How to do Janu Sirsasana – Step by Step Instructions

Step 1

  • Sit in Dandasana with your feet through it.
  • Sit on your buttock bones.
  • Press your palms to the floor beside your hips and straighten your back.
  • Bend your left leg and bring the heel to your groin.
  • Your toes should touch your right thigh and your legs should be at an obtuse angle.
  • Push the bent knee back.
  • Keep your right leg absolutely straight.
  • Place the bolster across your right calf, and place a folded blanket on top of it for added height.

Step 2

  • Stretch your left foot so that it feels as if the sole has widened, but keep your toes pointing straight up.
  • Push the right knee even farther away from your body.
  • Then, lift your arms straight up above your head, with the palms facing each other.
  • Stretch your torso up from the hips.
  • Continue the stretch through your shoulders and arms.

Step 3

  • Exhale, and bend forward from your hips, keeping the lower back flat.
  • For a more effective stretch, push your torso down toward your waist to relax the spinal muscles.
  • Stretch your arms toward your left foot and hold the toes

Step 4

  • Now increase the stretch.
  • Exhale and extend your arms beyond your left foot.
  • Hold your right wrist with your left hand.
  • Adjust your position—stretch the spine, press the right knee down to the floor.
  • Keep your arms straight and lift your chest.
  • Hold this position for 15 seconds, breathing evenly

Step 5

  • Exhale, and stretch your torso farther toward the toes.
  • Bring your forehead to your left knee, or as close to it as possible.
  • Hold the pose for 30-60 seconds.
  • INTERMEDIATES Try to rest your nose on your knee, then your lips, and finally, rest your chin on your leg, just beyond the kneecap.

Coming out of the Pose

  • Inhale, then lift your head and torso slightly.
  • After a few seconds, release your hands and sit up.
  • Stretch out your right leg and sit in Dandasana.
  • Now repeat the pose on the other side.

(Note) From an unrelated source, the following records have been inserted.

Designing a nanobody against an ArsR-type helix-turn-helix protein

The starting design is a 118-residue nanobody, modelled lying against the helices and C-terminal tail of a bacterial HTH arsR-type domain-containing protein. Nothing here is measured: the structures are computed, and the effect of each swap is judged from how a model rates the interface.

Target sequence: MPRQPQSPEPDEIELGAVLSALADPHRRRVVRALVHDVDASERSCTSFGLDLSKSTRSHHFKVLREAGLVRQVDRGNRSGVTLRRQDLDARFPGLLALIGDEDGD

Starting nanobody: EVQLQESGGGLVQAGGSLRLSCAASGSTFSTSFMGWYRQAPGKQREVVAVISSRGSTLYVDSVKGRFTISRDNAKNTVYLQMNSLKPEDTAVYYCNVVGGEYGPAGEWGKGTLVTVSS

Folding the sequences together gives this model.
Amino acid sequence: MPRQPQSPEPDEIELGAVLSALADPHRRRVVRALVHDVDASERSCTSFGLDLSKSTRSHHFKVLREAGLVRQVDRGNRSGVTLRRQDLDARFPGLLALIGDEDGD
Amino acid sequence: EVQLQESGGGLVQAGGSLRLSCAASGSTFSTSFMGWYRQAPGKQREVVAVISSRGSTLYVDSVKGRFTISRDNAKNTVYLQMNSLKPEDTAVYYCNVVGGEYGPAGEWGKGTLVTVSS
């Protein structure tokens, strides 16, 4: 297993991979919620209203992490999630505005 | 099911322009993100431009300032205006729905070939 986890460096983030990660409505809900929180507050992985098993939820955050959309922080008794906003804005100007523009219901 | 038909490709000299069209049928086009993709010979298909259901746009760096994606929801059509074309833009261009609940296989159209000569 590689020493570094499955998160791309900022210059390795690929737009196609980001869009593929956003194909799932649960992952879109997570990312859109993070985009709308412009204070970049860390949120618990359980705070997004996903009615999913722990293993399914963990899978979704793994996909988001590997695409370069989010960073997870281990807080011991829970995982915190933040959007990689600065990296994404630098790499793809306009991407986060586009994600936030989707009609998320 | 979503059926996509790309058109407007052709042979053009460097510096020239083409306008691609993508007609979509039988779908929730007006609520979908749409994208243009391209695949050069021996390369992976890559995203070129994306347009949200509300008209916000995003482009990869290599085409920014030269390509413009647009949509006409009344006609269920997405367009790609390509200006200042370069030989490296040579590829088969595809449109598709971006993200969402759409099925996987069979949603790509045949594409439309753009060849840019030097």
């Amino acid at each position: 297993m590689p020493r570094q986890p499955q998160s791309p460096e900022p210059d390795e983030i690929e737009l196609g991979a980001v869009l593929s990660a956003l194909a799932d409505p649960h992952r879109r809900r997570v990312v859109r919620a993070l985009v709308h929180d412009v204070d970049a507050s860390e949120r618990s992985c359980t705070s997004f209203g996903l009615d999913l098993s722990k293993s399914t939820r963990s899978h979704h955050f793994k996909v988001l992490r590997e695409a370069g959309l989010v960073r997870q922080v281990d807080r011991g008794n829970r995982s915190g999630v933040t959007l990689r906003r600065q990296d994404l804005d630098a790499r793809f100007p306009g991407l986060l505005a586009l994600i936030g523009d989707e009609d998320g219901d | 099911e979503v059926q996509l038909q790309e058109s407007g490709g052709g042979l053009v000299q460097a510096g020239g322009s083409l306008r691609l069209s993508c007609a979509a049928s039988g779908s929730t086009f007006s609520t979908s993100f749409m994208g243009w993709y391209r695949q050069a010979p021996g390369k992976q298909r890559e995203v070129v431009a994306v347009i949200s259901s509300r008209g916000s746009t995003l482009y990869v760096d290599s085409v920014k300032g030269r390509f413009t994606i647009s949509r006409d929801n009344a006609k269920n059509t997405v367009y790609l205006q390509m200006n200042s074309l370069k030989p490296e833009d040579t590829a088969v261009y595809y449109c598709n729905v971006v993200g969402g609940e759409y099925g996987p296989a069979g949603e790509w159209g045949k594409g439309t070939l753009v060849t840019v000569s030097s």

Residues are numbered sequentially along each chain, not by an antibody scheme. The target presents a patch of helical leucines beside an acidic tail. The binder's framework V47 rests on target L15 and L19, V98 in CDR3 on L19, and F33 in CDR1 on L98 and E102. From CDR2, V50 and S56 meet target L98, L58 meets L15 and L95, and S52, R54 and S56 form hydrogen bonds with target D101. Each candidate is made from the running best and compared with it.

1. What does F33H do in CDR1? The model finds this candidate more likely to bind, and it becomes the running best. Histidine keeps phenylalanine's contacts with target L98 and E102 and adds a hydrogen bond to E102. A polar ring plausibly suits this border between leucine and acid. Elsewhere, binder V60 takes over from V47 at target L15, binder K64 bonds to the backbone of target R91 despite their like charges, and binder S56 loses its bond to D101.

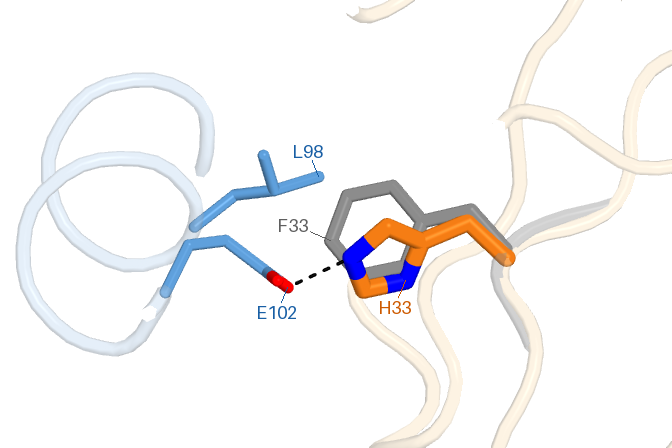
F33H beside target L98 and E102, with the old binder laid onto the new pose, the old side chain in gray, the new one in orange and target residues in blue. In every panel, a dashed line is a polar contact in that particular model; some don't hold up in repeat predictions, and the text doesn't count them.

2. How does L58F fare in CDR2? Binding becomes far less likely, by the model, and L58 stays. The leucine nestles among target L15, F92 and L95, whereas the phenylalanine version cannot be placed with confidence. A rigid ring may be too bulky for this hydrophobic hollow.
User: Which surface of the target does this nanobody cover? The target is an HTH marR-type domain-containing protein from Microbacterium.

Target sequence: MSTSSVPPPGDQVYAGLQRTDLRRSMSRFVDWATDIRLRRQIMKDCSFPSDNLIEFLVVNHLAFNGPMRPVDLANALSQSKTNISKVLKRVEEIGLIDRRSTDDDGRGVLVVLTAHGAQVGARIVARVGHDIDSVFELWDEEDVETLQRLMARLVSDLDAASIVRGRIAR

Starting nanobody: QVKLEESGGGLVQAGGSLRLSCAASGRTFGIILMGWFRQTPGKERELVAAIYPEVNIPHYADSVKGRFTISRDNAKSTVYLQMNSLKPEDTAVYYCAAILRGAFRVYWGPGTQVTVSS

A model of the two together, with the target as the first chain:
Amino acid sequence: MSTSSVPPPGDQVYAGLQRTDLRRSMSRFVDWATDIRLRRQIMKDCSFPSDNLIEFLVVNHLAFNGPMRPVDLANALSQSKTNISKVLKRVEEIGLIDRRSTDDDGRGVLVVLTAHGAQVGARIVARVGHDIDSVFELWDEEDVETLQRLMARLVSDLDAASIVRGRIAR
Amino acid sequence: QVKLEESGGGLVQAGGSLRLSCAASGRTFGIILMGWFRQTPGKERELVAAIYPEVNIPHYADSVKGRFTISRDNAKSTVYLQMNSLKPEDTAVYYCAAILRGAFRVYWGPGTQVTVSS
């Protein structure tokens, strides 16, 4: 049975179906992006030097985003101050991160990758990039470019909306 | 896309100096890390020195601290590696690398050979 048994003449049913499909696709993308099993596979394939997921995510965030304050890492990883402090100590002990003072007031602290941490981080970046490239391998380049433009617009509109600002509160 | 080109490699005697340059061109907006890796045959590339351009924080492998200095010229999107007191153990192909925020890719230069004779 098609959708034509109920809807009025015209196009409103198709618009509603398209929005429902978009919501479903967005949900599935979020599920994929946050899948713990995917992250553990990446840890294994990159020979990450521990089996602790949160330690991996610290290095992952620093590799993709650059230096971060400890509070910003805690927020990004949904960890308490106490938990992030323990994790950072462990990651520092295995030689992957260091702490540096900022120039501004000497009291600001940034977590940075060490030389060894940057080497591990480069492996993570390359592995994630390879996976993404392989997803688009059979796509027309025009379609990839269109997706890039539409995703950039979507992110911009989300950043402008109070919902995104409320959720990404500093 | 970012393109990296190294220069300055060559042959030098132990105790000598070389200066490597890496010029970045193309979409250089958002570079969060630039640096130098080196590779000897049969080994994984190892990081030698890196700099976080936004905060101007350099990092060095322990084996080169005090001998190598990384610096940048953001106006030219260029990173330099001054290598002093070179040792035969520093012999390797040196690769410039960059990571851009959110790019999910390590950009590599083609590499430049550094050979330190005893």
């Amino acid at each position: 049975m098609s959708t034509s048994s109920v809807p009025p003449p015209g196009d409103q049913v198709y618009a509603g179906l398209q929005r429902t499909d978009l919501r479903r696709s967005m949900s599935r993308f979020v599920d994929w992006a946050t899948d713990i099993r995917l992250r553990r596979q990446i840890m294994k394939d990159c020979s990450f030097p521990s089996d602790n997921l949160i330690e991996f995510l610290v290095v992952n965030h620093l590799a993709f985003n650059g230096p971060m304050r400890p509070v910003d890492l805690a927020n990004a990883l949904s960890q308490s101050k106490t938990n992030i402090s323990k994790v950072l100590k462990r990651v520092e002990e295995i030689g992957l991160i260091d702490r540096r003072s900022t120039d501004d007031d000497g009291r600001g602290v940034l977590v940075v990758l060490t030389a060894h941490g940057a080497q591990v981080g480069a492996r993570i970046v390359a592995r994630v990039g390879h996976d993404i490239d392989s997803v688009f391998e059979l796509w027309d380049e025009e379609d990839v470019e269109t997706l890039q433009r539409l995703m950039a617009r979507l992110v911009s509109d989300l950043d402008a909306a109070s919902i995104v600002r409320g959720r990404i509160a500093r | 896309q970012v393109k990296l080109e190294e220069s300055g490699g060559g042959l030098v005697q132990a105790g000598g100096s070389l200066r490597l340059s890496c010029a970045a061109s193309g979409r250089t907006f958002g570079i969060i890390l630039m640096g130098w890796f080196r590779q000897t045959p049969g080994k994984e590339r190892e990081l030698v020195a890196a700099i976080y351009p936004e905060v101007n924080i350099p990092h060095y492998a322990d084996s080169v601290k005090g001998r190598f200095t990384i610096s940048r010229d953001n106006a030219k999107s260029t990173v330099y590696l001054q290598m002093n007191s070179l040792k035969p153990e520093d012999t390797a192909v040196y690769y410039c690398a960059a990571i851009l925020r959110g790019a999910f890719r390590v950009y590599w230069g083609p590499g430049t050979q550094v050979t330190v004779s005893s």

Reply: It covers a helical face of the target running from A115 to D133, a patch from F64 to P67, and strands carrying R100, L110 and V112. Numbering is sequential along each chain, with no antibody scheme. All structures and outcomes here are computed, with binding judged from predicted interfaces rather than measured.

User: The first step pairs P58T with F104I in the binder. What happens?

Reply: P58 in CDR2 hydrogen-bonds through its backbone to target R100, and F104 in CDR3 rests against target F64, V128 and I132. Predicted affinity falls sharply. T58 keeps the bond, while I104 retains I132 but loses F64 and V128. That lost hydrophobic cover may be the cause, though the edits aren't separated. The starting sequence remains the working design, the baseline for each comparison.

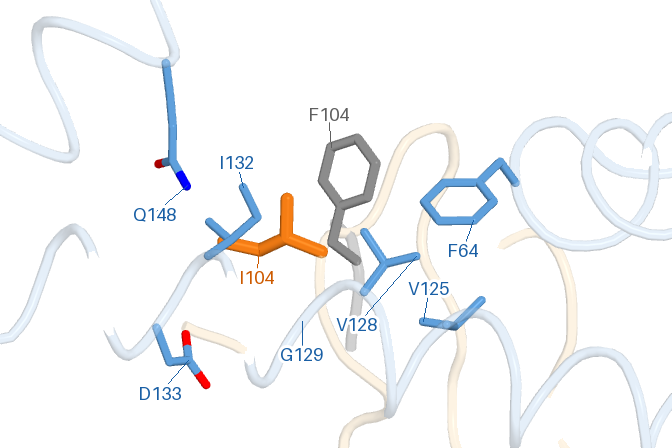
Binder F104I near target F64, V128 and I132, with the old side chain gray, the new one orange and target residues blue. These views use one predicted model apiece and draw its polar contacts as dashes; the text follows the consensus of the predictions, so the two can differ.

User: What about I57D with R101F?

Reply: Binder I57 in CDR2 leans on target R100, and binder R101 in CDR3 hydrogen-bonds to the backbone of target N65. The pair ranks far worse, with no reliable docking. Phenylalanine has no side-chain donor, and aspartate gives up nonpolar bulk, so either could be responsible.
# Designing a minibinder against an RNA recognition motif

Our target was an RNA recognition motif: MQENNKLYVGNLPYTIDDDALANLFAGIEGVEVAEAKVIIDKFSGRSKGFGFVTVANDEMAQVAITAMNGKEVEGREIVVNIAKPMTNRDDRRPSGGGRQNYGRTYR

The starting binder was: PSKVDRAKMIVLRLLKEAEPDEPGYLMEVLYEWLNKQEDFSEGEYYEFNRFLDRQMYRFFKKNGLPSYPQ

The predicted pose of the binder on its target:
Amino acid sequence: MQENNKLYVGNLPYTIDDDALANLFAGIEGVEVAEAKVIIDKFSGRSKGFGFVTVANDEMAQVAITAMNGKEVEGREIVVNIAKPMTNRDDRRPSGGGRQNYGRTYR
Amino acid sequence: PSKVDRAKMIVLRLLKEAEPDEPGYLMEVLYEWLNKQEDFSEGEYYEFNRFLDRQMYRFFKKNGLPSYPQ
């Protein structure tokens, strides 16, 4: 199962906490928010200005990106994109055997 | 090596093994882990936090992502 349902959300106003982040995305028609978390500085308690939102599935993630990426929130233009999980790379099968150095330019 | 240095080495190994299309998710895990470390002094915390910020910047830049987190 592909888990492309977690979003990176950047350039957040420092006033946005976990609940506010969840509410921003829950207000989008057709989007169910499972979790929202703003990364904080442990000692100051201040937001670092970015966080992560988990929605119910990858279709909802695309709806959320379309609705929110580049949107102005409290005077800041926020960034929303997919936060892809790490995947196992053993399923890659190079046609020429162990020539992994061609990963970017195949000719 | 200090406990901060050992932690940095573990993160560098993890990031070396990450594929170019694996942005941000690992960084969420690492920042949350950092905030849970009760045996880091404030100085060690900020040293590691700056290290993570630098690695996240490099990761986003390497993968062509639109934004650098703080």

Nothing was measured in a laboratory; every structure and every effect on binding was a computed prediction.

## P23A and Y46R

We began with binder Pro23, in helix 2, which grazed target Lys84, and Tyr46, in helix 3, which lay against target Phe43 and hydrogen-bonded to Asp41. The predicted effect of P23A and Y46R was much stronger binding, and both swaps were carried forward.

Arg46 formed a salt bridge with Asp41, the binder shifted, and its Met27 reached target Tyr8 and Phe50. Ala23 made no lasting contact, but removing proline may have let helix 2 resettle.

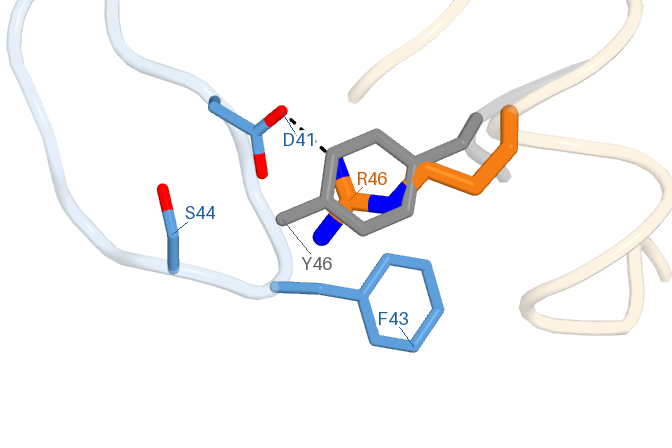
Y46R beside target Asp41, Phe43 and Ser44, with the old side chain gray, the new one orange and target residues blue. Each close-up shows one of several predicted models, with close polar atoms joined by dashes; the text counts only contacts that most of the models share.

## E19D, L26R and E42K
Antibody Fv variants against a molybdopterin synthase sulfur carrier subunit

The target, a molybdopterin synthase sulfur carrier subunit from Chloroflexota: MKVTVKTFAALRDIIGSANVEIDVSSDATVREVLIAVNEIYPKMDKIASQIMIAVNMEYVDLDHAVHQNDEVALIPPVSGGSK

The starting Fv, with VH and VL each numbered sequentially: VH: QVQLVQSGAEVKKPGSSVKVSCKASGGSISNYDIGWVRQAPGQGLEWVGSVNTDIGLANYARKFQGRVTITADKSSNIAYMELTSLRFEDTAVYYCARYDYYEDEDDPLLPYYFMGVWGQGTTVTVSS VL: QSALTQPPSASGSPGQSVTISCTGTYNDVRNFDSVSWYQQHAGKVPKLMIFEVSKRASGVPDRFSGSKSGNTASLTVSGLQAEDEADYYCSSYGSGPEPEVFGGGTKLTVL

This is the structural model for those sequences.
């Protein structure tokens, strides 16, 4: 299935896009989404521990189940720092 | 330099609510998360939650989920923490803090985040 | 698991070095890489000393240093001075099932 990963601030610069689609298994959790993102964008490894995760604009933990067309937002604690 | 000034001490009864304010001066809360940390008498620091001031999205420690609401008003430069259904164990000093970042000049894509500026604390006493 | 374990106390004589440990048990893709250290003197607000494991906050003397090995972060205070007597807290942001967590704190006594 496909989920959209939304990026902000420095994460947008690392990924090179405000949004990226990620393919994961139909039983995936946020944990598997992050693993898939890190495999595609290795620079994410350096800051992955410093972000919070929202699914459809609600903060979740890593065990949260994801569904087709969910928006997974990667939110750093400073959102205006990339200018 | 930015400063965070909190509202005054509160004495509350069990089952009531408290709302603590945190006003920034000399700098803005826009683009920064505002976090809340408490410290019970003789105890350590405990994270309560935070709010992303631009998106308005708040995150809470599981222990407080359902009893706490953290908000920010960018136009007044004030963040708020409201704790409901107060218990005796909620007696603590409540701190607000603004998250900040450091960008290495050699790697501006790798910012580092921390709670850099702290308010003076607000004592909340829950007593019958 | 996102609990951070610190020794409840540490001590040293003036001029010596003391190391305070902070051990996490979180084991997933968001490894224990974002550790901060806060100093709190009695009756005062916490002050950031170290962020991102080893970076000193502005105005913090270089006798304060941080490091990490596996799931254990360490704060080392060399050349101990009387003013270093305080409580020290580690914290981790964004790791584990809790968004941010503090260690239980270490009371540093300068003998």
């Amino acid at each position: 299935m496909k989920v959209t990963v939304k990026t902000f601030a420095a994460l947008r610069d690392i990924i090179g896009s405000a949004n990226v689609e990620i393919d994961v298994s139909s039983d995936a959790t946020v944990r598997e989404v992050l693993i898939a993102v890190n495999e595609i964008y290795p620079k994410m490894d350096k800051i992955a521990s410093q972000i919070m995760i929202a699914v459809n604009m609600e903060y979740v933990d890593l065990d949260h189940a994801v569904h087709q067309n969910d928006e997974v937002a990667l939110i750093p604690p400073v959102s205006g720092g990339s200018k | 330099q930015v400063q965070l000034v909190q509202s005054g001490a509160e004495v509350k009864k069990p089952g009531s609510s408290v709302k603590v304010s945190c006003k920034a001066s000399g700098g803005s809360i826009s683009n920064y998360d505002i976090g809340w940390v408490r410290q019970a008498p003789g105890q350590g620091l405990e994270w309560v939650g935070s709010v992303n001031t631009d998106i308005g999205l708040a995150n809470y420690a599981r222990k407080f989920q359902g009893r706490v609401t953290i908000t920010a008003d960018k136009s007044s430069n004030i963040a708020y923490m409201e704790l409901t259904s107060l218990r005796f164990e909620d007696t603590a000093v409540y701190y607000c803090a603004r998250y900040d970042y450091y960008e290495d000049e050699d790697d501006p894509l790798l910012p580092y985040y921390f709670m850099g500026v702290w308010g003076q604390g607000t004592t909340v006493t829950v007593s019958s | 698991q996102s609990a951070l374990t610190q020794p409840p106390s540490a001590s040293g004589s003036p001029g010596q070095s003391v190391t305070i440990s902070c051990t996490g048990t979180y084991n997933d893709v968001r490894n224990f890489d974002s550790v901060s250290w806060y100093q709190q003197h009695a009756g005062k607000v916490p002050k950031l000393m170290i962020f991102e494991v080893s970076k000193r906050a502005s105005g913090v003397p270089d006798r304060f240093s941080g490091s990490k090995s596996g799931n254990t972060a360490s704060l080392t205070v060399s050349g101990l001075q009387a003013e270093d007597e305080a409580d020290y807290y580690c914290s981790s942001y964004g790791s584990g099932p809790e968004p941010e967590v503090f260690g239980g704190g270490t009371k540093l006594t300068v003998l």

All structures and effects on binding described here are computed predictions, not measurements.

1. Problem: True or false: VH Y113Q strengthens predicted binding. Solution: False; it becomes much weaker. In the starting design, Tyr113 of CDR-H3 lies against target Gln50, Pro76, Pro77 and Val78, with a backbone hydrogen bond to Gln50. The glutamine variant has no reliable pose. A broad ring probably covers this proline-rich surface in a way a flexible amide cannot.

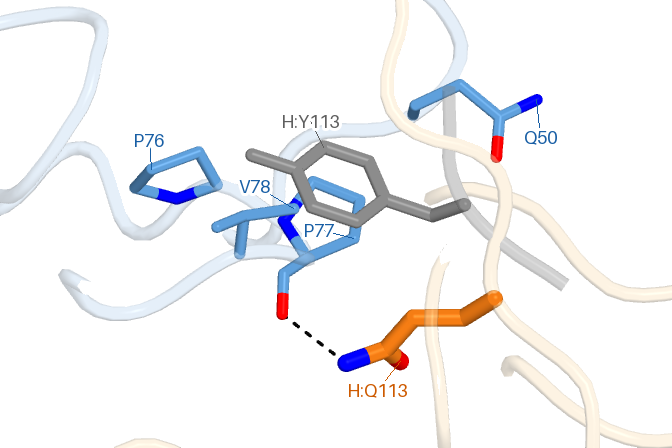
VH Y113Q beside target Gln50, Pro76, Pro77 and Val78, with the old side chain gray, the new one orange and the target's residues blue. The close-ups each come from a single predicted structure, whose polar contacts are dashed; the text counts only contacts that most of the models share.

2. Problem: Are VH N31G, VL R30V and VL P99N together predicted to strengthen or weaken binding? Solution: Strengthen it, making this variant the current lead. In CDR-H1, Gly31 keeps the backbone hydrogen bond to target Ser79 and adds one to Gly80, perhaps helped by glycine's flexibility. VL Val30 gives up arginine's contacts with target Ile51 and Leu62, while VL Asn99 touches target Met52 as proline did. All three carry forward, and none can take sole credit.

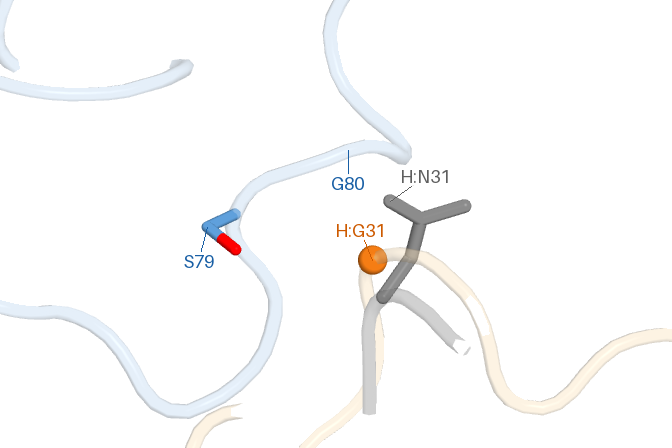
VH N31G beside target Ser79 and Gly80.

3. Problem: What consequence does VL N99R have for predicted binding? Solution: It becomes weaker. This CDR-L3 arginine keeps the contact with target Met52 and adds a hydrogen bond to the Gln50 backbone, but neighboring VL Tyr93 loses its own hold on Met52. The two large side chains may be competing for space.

Advanced Work in this Yoga Pose

  • When you are holding this pose, your sternum and abdomen should rest on the left thigh as though the leg and torso were one.
  • One side of your back and torso might stretch more than the other—this is
    usually the same side as the outstretched leg.
  • Be conscious of this, and try to equalize the stretch on both sides.
  • Keep your elbows out, widening them to increase the expansion of your chest.

Contraindications and Cautions

Here are the Contraindications and Cautions of Janu Sirsasana

  • To protect your hamstring muscles from damage, always open out the knee of the outstretched leg completely, extending it evenly on all sides. do not allow the thigh of the same leg to lift off the floor.
  • avoid the pose if you have diarrhea because it will aggravate the condition.
  • If your knees are stiff, or if you have osteoarthritis of the knees, practice with a wooden block under the bent knee.
  • If you have a stress-related headache or migraine, practice the asana with a crepe bandage over your eyes.

As with any yoga pose, it’s important to listen to your body and practice with awareness. If you have any pre-existing medical conditions or injuries, it’s recommended to consult with a qualified yoga instructor or healthcare professional before attempting this or any other yoga pose.